Window Maker Dock with the dockapps wmclock, wmmon, wmapmload and wmusic

Dockapps are computer programs that have a tiny graphical interface, the size of an icon. They typically reside in a part of the user interface known as the dock, alongside icons of applications that are inactive.

Their small size makes dockapps well-suited for monitoring applications that update the icon window with low-priority information. Some applications are:
- Displaying CPU usage
- Displaying computer temperatures
- Displaying network or disk-usage statistics
- Displaying clocks, calendars, moon phases, or weather reports

==Support==
Support for dockapps has been present in Window Maker since
1998.
In early 1999 a
Dock App Wharehouse hosts 54 open-source dockapps. Other window managers quickly followed. In AfterStep in the
wharf.
In Blackbox and derivatives in the slit.
As of 2024, dockapps.net hosts 211 open-source dockapps in 14 categories. Usually their names start with 'wm' to distinguish them from non-dockapp applications.

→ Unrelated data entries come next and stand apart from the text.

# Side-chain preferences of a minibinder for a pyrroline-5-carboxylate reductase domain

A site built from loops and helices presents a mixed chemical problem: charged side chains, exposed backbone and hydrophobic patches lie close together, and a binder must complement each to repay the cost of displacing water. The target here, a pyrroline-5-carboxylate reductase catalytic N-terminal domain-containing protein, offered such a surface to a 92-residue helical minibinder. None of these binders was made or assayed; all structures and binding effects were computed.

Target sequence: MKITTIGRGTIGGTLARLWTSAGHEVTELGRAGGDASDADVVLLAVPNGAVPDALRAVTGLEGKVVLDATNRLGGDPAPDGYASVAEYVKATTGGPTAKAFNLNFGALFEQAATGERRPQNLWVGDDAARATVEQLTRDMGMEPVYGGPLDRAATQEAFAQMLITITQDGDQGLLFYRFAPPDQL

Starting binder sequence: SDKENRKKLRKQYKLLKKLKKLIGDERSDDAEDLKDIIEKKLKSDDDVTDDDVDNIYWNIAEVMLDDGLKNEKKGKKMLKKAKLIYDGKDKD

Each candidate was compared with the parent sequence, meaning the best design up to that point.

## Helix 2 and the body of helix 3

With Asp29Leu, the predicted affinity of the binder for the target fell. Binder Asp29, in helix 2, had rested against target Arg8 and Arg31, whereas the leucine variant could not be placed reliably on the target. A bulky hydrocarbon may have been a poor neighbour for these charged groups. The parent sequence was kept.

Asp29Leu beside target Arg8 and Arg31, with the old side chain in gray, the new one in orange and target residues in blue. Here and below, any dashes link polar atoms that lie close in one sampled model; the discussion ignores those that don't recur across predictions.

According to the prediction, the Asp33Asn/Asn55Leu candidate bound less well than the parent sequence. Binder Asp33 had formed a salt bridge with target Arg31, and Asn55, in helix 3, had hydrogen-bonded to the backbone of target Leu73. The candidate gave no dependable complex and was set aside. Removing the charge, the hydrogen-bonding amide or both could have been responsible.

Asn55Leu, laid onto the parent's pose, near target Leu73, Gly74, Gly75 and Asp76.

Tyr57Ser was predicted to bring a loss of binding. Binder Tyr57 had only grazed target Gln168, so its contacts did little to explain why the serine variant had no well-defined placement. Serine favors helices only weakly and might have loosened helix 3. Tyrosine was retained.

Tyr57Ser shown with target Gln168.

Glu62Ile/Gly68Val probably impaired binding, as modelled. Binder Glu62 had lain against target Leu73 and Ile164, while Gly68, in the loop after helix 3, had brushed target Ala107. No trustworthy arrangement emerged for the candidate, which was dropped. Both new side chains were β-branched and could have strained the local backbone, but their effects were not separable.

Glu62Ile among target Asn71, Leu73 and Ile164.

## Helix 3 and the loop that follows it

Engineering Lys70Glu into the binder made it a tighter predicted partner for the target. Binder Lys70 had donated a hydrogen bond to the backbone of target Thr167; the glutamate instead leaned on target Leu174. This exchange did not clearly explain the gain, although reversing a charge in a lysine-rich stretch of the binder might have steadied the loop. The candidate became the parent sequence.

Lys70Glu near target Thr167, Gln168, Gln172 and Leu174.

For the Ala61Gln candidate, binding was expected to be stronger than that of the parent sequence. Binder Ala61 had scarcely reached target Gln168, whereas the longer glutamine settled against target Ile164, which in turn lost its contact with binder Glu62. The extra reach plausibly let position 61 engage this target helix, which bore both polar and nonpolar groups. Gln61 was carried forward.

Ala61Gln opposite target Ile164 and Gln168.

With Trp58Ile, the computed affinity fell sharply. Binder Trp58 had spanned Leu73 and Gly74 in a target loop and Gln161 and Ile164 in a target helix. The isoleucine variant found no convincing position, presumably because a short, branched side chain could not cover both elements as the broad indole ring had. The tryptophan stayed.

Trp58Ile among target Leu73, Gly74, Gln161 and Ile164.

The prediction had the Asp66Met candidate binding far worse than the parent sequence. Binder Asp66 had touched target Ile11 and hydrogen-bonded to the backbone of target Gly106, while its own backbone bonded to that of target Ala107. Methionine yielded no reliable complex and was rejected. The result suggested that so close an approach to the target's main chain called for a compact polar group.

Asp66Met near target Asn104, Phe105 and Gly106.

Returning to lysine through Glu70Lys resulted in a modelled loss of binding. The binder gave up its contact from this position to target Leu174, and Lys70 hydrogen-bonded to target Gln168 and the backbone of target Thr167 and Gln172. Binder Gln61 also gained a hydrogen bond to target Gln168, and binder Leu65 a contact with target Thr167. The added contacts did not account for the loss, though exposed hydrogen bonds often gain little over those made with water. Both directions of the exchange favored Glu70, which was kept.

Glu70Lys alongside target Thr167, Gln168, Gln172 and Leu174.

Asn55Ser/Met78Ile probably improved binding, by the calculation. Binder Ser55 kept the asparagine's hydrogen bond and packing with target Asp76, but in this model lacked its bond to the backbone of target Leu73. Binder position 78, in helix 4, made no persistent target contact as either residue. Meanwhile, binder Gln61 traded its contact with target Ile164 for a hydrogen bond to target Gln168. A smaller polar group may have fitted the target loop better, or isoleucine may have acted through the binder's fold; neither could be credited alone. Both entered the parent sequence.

Dedicated software libraries exist to support developing a dockapp:
- libdockapp parses the command line and does events, pixmaps and shapes.
- General Applet Interface is one API for Dockapp, Gnome 2 panel and Rox panel.
- Ruby-DockApp is a Ruby library for making DockApps.

== Protocol ==

For an application window to be recognized as a dockapp, a protocol must be followed. The ICCCM specifies the WM_HINTS property, which applications must set. It communicates the desired initial state of a window to the window manager. Common values are Normal and Iconic. For a dockapp, that state must be set to Withdrawn. The WM_HINTS also specifies the icon window to be used. Commonly, it has a dimension of 64 by 64 pixels.

In 2010, a second method was
added to Window Maker. When the Class part of the WM_CLASS property is set to 'DockApp', the window is also recognized as a dockapp. The motivation was that in GTK it is impossible to create windows in the Withdrawn state. This method was also adopted by other window managers, like AfterStep, Fluxbox, Ion, Openbox and IceWM.